Yes, he was totally serious. The father-daughter duo with talent pouring out of their God-given genes soon headed into the studio, making for quite the emotional moment for LeVox.
“As a dad, it was hard not to cry,” LeVox says of hearing his daughter’s voice for the first time on the finished track. “I’m just so proud of her. She’s a woman now. She’s not the little kid just singing to Justin Bieber anymore," he adds with a laugh. "It’s crazy.”
Another crazy good collaboration on the album is on the enlightening song “All I See,” where LeVox and rising country artist Breland swap amazing vocal runs while making some gospel magic.
“There is some singing going on, on that song,” LeVox says with a laugh of the song that he wrote alongside Breland and Matthew McVaney in a span of just "twenty minutes or so."
“He sang his face off. I was like, well shoot, I’m going to have to go back in and re-sing some of my stuff," he says with another laugh. "He was coming in hot.”

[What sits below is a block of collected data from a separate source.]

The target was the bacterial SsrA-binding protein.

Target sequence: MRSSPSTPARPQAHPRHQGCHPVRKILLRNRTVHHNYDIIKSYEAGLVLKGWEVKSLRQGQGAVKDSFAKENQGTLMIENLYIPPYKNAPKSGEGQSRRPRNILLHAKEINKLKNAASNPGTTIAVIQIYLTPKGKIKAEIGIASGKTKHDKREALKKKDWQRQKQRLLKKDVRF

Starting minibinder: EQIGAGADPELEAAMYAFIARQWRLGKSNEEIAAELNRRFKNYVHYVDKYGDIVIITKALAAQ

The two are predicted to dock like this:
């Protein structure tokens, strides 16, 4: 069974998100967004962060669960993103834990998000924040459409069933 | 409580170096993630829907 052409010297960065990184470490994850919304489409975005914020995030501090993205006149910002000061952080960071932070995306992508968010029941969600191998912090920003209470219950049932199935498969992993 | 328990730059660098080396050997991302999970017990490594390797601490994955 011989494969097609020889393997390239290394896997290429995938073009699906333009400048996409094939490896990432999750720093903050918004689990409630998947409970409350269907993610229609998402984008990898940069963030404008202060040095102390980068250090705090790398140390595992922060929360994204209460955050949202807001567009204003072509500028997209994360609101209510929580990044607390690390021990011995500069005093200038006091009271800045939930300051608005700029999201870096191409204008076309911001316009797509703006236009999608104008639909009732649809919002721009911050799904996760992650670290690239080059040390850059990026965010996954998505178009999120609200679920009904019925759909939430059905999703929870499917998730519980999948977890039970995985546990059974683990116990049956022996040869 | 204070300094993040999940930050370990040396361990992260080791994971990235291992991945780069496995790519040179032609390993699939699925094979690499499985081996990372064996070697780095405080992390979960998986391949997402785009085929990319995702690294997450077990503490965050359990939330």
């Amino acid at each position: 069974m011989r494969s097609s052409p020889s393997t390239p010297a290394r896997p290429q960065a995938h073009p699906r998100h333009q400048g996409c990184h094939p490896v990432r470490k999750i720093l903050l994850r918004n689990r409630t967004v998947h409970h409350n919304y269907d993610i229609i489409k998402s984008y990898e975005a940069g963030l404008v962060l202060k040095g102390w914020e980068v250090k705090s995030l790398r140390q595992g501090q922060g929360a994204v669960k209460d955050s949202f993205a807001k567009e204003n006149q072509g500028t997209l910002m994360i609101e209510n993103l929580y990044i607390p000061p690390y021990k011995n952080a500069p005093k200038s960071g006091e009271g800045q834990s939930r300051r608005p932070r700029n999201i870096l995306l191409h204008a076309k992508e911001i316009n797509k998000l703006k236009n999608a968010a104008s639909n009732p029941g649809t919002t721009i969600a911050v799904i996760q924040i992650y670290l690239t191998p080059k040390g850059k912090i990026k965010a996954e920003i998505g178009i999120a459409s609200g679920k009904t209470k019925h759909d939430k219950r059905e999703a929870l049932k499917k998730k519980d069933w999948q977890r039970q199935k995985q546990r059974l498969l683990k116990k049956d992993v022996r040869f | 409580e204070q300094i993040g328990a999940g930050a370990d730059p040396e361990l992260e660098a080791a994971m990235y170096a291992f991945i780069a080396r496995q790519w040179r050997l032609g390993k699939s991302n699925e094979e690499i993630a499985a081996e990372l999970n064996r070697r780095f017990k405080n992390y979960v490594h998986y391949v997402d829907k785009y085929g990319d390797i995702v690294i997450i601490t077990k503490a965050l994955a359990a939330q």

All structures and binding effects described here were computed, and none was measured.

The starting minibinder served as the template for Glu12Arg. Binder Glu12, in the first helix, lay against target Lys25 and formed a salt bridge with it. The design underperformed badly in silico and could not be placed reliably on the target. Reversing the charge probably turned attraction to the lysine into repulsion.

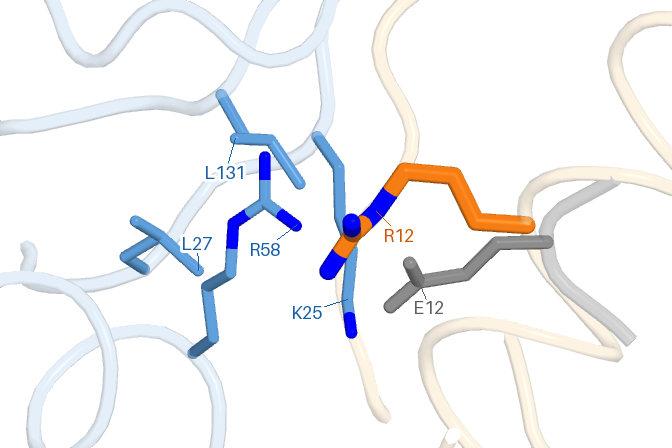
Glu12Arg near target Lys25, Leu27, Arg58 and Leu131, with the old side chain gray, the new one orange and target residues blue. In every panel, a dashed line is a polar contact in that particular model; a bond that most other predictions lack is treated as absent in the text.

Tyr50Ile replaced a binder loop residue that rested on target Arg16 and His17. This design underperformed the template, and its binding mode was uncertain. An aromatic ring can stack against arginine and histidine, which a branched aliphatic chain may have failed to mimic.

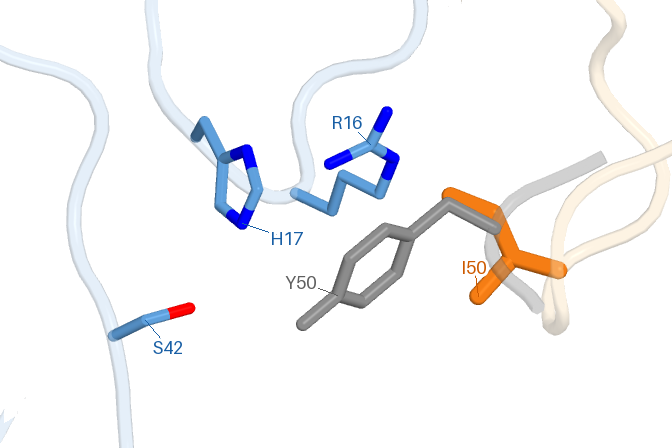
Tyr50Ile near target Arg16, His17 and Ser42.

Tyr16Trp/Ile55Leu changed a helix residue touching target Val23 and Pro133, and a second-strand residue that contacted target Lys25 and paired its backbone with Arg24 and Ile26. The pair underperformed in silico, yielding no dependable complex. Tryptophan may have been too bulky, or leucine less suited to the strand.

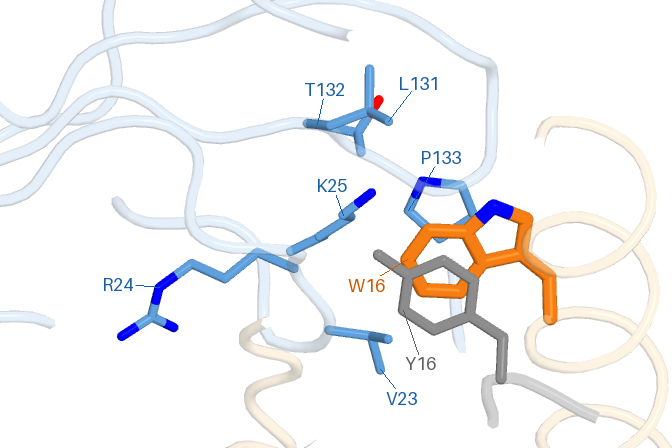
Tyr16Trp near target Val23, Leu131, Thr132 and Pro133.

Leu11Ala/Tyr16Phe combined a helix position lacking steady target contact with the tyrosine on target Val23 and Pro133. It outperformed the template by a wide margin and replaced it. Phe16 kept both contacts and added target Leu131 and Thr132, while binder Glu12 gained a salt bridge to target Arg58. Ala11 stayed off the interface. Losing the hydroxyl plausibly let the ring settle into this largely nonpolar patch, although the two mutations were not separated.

Add that to the post-pandemic-worthy anthem “The Distance,” which is heading to Christian radio on June 11, along with the current country radio success of Rascal Flatts’ possible swan song, “How They Remember You,” and LeVox has no doubt that a higher power continues to be in play in his life.
“The Lord’s hand is all over this,” shares LeVox, who says he has also already completed a solo country album he hopes to release this fall. “That’s how it is when you let God take the reins. You don’t take them back. Let Him have his way. He’s always got a purpose and a plan.”